### EXERCISE PROMPT
From the first line onward, reproduce the records exactly; the final line to include is the one holding "Here is the".

### TASK INPUTS
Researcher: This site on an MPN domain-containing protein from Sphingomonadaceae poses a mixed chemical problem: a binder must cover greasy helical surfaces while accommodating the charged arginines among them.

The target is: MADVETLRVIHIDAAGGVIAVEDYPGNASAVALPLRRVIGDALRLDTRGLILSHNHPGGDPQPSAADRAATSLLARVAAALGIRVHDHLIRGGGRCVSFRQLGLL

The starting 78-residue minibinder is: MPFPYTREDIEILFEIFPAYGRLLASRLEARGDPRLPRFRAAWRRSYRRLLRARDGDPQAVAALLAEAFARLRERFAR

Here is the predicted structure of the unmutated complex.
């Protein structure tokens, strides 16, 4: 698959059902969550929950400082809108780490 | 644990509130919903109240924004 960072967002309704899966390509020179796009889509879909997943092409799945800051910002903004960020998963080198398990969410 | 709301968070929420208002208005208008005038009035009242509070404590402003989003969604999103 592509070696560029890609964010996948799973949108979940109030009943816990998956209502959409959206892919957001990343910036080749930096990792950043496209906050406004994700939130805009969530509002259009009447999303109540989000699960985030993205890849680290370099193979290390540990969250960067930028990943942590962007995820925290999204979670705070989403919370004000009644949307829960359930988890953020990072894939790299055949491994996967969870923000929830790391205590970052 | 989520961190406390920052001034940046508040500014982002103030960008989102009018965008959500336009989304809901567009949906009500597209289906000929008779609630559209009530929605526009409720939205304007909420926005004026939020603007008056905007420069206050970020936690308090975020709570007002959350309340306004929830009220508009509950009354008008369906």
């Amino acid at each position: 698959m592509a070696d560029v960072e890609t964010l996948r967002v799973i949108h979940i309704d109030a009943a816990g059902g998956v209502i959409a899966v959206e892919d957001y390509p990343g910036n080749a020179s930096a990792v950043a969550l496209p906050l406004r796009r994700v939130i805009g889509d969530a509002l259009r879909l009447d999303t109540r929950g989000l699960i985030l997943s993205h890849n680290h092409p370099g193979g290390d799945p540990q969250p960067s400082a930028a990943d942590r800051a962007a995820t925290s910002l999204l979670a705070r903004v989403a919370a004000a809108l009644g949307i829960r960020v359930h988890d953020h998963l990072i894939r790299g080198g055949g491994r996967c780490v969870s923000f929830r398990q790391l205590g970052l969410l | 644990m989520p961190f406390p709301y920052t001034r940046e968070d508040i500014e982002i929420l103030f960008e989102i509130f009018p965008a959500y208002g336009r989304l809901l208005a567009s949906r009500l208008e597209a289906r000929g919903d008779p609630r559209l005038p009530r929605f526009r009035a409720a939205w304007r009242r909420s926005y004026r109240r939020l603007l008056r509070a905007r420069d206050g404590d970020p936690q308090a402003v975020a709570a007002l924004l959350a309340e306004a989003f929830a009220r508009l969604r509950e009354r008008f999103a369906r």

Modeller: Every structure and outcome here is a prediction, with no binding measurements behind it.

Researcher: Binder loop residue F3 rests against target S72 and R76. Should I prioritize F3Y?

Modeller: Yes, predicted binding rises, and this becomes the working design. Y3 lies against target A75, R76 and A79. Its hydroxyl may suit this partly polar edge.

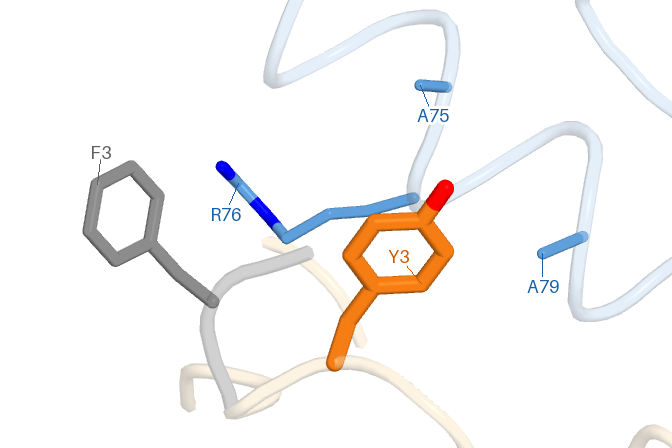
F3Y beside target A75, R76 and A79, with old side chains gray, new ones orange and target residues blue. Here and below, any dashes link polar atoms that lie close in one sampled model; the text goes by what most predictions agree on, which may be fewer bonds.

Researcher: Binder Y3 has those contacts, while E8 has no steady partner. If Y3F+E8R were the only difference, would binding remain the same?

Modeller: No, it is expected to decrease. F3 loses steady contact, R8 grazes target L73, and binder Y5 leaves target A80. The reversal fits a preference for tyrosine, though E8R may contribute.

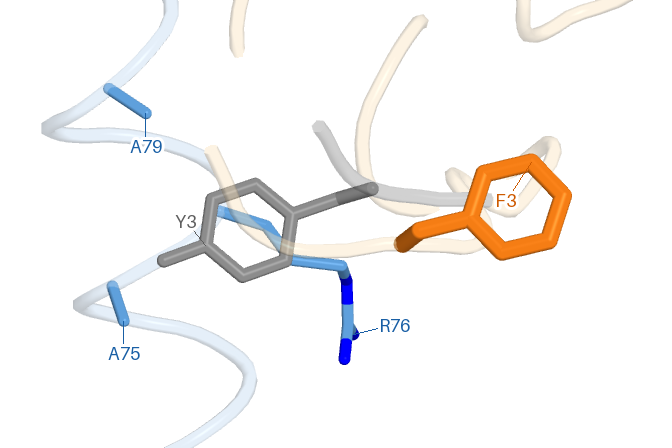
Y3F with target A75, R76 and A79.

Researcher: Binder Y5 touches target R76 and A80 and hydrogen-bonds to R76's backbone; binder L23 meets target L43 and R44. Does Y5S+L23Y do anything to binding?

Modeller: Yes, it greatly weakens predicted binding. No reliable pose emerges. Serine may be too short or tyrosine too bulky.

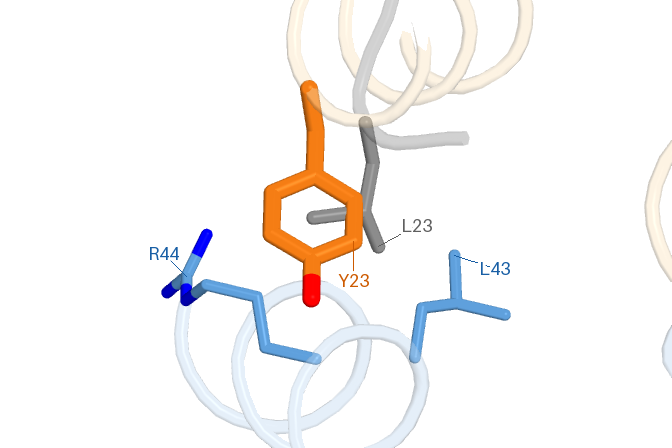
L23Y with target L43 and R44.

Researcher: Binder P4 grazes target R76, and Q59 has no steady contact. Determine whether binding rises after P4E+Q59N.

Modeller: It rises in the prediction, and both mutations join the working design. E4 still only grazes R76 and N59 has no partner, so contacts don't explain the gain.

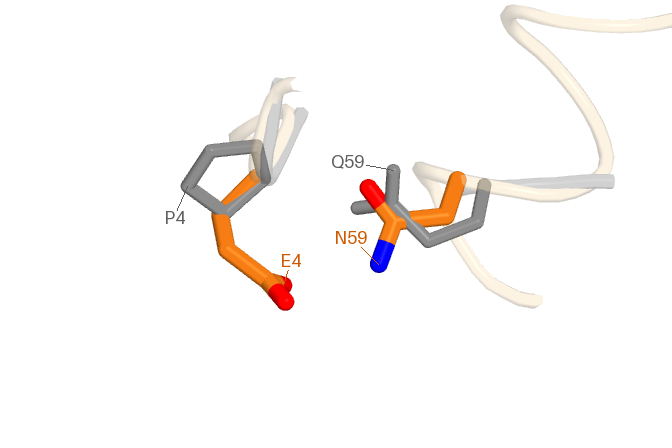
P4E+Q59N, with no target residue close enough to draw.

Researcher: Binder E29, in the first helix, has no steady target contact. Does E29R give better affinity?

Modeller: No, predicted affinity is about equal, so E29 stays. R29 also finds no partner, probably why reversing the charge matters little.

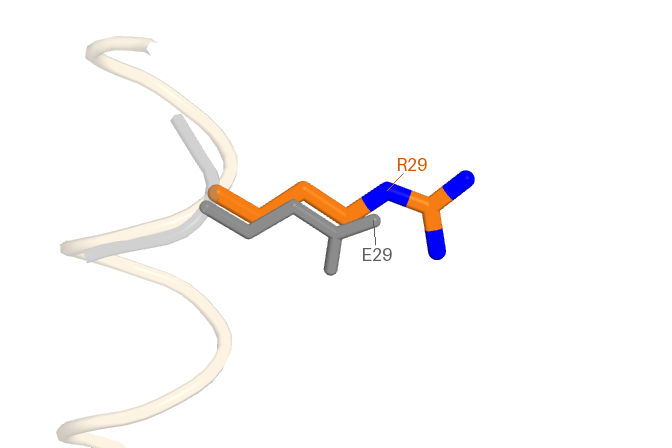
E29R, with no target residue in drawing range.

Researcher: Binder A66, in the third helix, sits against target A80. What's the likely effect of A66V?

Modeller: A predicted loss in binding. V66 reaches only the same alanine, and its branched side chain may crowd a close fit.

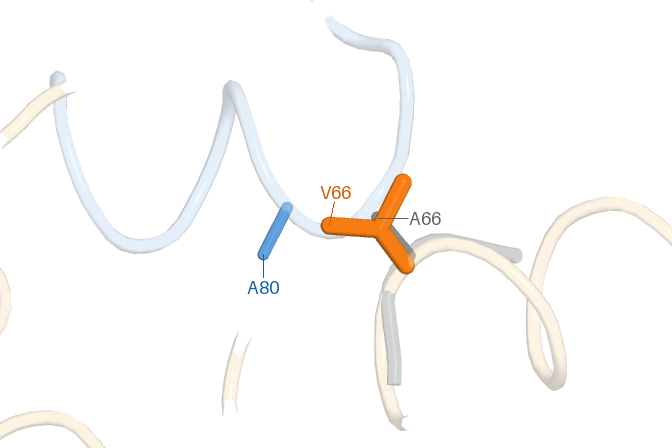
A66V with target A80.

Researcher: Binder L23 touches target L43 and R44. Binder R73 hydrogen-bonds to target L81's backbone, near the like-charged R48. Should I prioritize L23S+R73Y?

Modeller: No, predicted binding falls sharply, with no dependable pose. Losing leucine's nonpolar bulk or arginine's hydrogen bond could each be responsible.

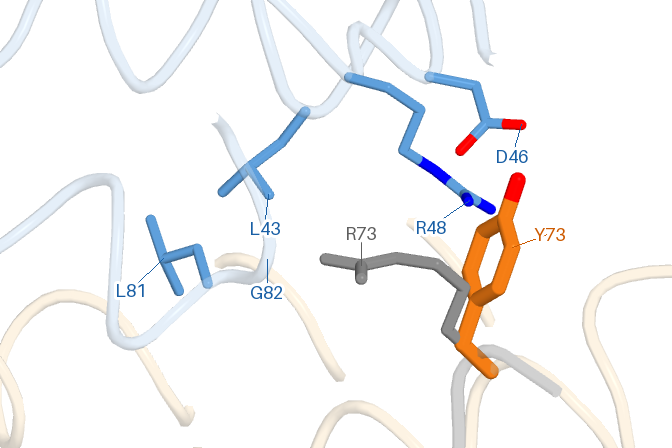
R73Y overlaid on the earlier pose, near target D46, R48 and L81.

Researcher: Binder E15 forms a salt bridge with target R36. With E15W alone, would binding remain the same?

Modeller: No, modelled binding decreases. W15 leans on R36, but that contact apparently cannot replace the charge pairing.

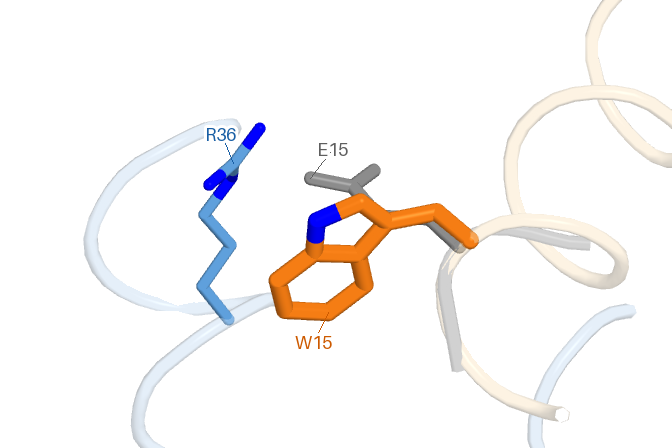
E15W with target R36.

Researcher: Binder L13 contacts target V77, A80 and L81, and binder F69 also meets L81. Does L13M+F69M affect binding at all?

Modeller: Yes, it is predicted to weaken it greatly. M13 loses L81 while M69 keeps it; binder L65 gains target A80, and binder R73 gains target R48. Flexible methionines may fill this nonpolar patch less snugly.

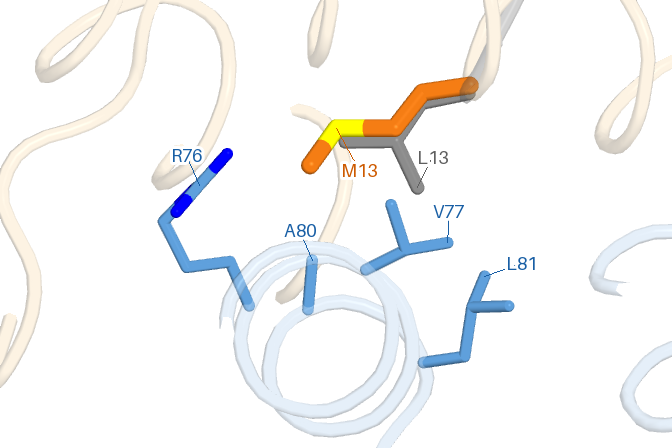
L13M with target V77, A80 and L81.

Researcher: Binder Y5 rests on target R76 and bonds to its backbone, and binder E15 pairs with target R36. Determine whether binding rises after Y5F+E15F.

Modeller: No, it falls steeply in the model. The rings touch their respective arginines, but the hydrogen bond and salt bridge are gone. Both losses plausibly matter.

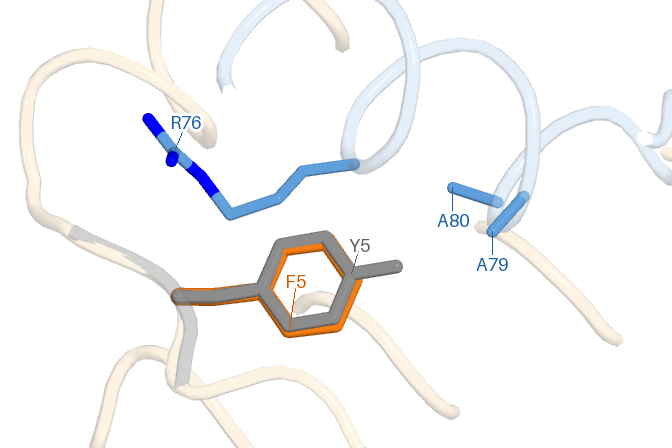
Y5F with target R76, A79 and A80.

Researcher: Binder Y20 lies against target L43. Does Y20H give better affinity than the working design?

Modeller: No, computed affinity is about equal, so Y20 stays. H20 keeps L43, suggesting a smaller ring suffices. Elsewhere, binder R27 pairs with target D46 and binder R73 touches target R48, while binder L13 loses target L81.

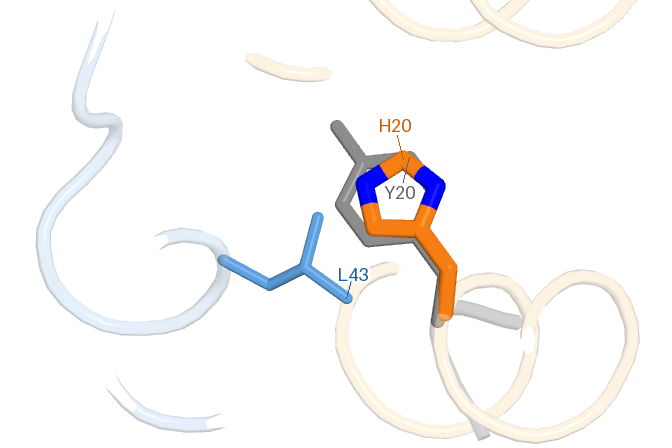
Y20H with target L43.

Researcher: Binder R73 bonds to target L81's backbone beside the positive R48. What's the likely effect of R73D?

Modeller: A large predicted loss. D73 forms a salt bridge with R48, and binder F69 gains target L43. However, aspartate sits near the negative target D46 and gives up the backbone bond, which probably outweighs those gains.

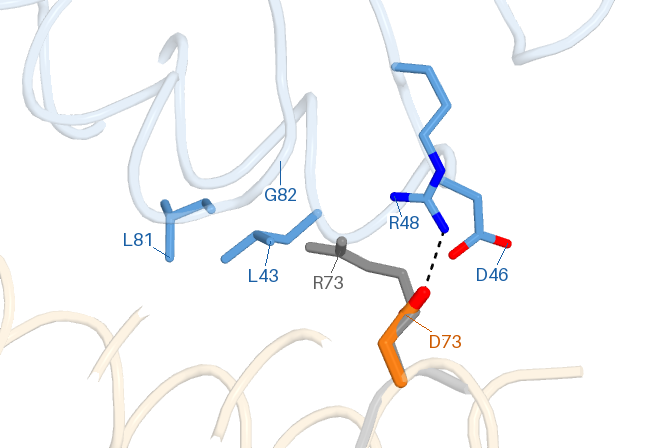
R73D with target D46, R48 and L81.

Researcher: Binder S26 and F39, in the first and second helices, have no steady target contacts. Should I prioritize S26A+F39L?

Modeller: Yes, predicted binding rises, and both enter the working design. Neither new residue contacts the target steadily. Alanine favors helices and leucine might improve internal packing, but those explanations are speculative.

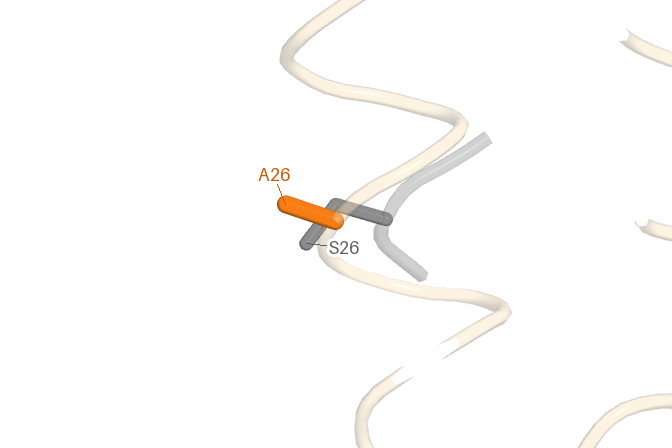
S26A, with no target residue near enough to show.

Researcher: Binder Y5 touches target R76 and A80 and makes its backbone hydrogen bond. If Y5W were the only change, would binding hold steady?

### RESPONSE AREA
Researcher: This site on an MPN domain-containing protein from Sphingomonadaceae poses a mixed chemical problem: a binder must cover greasy helical surfaces while accommodating the charged arginines among them.

The target is: MADVETLRVIHIDAAGGVIAVEDYPGNASAVALPLRRVIGDALRLDTRGLILSHNHPGGDPQPSAADRAATSLLARVAAALGIRVHDHLIRGGGRCVSFRQLGLL

The starting 78-residue minibinder is: MPFPYTREDIEILFEIFPAYGRLLASRLEARGDPRLPRFRAAWRRSYRRLLRARDGDPQAVAALLAEAFARLRERFAR

Here is the predicted structure of the unmutated complex.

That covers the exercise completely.